● What you are asked to do
Please repeat exactly the lines below from the line with "A: It is predicted" to the line with "Here is the", including both, and leave out every picture.
[[ Supplied records, beginning ]]
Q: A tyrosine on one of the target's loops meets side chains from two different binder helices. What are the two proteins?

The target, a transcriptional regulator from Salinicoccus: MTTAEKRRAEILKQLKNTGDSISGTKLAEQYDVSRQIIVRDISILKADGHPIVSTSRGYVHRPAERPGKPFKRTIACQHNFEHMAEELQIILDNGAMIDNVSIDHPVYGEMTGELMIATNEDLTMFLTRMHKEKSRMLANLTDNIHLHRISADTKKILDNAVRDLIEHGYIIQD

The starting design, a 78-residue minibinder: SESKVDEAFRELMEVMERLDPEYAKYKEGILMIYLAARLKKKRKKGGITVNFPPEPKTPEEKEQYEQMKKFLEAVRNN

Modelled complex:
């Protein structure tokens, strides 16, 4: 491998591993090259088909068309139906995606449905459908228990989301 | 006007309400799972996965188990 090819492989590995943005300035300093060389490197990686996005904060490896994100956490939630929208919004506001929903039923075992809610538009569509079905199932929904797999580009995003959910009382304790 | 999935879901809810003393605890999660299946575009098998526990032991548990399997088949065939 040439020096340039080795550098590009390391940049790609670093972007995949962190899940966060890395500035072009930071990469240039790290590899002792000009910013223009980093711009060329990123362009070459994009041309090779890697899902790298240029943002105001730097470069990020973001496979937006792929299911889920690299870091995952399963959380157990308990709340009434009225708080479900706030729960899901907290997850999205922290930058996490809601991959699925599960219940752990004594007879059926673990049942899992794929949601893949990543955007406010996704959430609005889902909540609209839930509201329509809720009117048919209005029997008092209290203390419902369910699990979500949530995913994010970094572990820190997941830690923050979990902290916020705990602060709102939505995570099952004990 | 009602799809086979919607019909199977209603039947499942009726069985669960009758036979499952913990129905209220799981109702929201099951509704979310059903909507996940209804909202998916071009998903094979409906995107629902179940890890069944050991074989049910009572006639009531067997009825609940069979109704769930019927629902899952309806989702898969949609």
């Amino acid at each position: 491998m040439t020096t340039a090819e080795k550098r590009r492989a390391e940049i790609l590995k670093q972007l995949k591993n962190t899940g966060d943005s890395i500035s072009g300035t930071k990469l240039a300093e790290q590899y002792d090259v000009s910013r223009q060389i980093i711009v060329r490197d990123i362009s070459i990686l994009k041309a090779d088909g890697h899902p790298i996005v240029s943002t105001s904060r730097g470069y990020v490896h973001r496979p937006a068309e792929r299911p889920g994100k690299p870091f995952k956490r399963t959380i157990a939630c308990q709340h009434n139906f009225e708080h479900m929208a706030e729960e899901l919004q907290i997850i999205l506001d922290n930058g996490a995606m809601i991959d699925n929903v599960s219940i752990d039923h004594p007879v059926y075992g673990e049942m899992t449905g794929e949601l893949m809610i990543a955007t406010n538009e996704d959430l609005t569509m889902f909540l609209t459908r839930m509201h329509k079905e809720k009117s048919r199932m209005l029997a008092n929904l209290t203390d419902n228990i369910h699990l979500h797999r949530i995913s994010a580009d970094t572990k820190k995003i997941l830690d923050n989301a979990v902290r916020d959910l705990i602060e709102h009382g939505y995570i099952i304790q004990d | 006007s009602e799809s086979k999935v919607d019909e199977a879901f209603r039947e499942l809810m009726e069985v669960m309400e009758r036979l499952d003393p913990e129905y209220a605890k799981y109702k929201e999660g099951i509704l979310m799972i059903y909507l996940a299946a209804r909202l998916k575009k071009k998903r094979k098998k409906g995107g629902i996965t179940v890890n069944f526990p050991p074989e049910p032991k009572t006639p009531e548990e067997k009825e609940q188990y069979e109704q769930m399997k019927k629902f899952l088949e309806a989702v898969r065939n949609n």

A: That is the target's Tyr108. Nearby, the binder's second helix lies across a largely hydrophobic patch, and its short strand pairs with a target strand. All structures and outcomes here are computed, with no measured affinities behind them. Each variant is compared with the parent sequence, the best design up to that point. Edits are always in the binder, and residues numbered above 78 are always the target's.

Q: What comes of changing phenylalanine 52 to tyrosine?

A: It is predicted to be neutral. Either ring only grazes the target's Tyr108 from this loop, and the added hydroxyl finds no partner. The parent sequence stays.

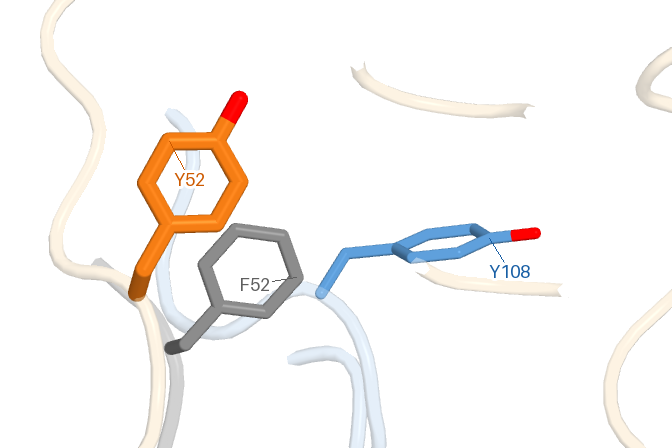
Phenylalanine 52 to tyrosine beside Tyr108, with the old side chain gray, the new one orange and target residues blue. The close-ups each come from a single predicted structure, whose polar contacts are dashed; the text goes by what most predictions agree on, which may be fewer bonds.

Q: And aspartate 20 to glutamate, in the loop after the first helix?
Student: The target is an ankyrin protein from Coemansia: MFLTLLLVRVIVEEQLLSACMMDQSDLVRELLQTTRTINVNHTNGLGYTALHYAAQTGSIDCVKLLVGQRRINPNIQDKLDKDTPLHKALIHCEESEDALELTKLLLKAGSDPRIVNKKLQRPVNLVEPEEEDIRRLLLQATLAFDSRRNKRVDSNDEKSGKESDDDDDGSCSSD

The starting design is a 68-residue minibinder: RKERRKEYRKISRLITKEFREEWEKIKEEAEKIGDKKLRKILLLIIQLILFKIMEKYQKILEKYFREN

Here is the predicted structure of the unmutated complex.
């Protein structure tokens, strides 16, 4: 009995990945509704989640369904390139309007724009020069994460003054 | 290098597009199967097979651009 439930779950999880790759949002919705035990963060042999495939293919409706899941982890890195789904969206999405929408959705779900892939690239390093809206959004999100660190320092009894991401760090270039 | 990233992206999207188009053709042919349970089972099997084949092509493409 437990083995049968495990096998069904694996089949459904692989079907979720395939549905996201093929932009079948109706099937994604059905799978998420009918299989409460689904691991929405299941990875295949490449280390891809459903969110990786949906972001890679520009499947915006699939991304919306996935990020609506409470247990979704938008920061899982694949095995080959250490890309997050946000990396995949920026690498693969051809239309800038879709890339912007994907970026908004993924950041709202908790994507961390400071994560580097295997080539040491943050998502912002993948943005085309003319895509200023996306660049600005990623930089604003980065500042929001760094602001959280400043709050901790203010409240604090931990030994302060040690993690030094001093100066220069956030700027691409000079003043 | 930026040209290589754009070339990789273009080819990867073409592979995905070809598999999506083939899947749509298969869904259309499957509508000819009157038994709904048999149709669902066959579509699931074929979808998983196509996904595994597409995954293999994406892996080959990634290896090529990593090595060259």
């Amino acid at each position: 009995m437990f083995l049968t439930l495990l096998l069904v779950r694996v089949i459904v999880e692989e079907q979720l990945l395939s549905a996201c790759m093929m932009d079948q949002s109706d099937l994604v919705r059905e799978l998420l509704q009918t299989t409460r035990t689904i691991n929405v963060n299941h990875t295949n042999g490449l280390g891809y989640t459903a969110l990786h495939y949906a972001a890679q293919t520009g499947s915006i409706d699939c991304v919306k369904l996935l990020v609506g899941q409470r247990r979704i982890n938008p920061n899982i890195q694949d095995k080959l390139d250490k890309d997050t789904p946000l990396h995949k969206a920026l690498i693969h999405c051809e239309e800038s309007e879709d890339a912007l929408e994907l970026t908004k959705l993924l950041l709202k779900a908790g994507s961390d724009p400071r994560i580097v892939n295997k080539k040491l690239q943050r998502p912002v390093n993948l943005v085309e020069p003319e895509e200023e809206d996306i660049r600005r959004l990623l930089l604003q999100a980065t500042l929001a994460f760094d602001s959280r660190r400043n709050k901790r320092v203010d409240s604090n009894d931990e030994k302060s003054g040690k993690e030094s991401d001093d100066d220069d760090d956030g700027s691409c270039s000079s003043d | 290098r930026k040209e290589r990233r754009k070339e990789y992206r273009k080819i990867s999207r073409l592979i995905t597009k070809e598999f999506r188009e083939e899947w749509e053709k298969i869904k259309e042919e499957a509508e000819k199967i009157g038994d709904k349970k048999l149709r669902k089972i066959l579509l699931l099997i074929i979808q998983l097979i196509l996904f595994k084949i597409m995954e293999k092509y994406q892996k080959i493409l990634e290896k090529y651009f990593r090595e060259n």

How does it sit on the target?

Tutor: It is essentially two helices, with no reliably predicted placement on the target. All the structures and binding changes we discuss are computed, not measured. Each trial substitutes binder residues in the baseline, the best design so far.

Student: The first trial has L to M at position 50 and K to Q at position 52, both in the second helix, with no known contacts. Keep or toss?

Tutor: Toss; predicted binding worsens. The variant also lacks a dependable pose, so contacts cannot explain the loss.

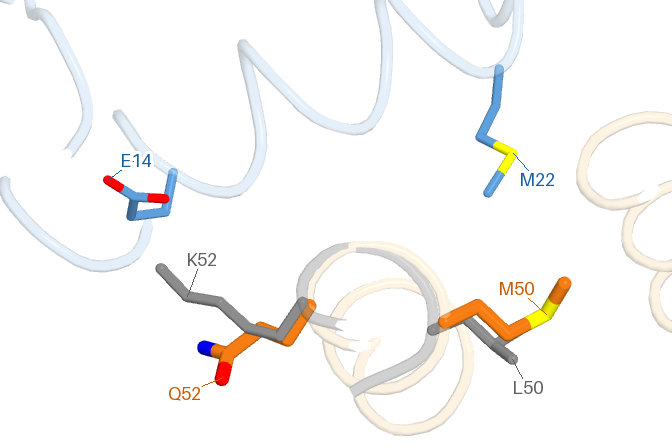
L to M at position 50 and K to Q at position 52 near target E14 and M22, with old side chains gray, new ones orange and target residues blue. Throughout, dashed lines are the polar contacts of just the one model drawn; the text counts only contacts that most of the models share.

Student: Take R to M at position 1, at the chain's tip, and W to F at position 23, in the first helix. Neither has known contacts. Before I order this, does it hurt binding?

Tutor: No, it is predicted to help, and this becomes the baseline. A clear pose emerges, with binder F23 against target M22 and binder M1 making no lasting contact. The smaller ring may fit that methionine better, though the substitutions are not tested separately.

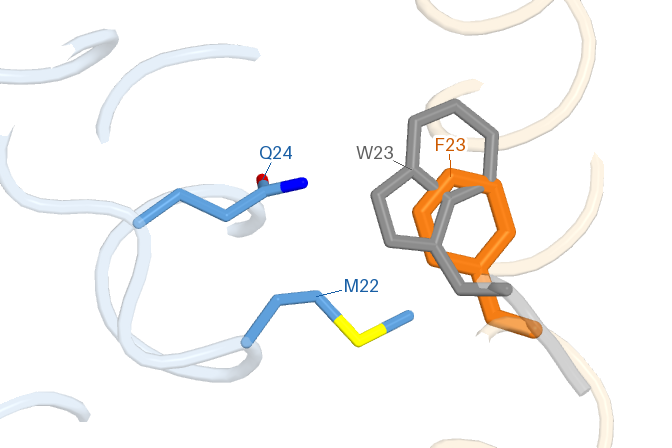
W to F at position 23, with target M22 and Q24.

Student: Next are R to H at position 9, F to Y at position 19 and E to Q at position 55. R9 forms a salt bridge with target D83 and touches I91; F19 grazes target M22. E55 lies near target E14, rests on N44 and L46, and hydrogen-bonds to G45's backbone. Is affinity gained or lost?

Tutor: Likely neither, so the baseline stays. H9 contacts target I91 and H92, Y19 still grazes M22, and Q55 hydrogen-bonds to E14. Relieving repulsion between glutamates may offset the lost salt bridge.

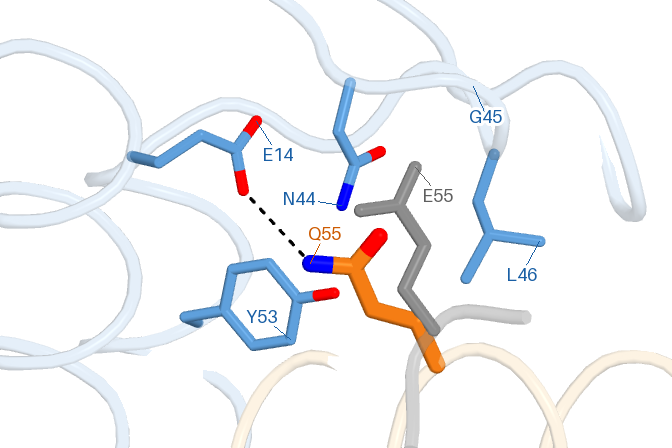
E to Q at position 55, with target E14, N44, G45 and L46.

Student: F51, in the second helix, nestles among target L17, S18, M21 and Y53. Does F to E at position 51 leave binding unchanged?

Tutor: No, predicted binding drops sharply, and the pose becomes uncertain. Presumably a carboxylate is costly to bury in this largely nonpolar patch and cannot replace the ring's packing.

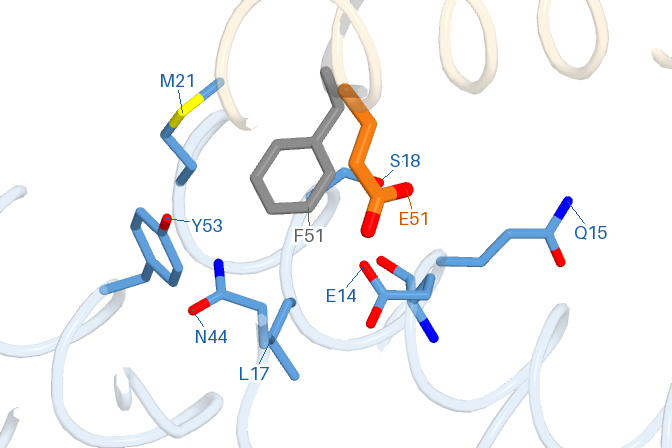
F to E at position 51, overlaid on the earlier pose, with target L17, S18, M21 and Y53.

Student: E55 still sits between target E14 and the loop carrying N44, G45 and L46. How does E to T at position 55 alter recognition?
[[ Supplied records, end ]]
● Final answer
A: It is predicted to be neutral. Either ring only grazes the target's Tyr108 from this loop, and the added hydroxyl finds no partner. The parent sequence stays.

Phenylalanine 52 to tyrosine beside Tyr108, with the old side chain gray, the new one orange and target residues blue. The close-ups each come from a single predicted structure, whose polar contacts are dashed; the text goes by what most predictions agree on, which may be fewer bonds.

Q: And aspartate 20 to glutamate, in the loop after the first helix?
Student: The target is an ankyrin protein from Coemansia: MFLTLLLVRVIVEEQLLSACMMDQSDLVRELLQTTRTINVNHTNGLGYTALHYAAQTGSIDCVKLLVGQRRINPNIQDKLDKDTPLHKALIHCEESEDALELTKLLLKAGSDPRIVNKKLQRPVNLVEPEEEDIRRLLLQATLAFDSRRNKRVDSNDEKSGKESDDDDDGSCSSD

The starting design is a 68-residue minibinder: RKERRKEYRKISRLITKEFREEWEKIKEEAEKIGDKKLRKILLLIIQLILFKIMEKYQKILEKYFREN

Here is the predicted structure of the unmutated complex.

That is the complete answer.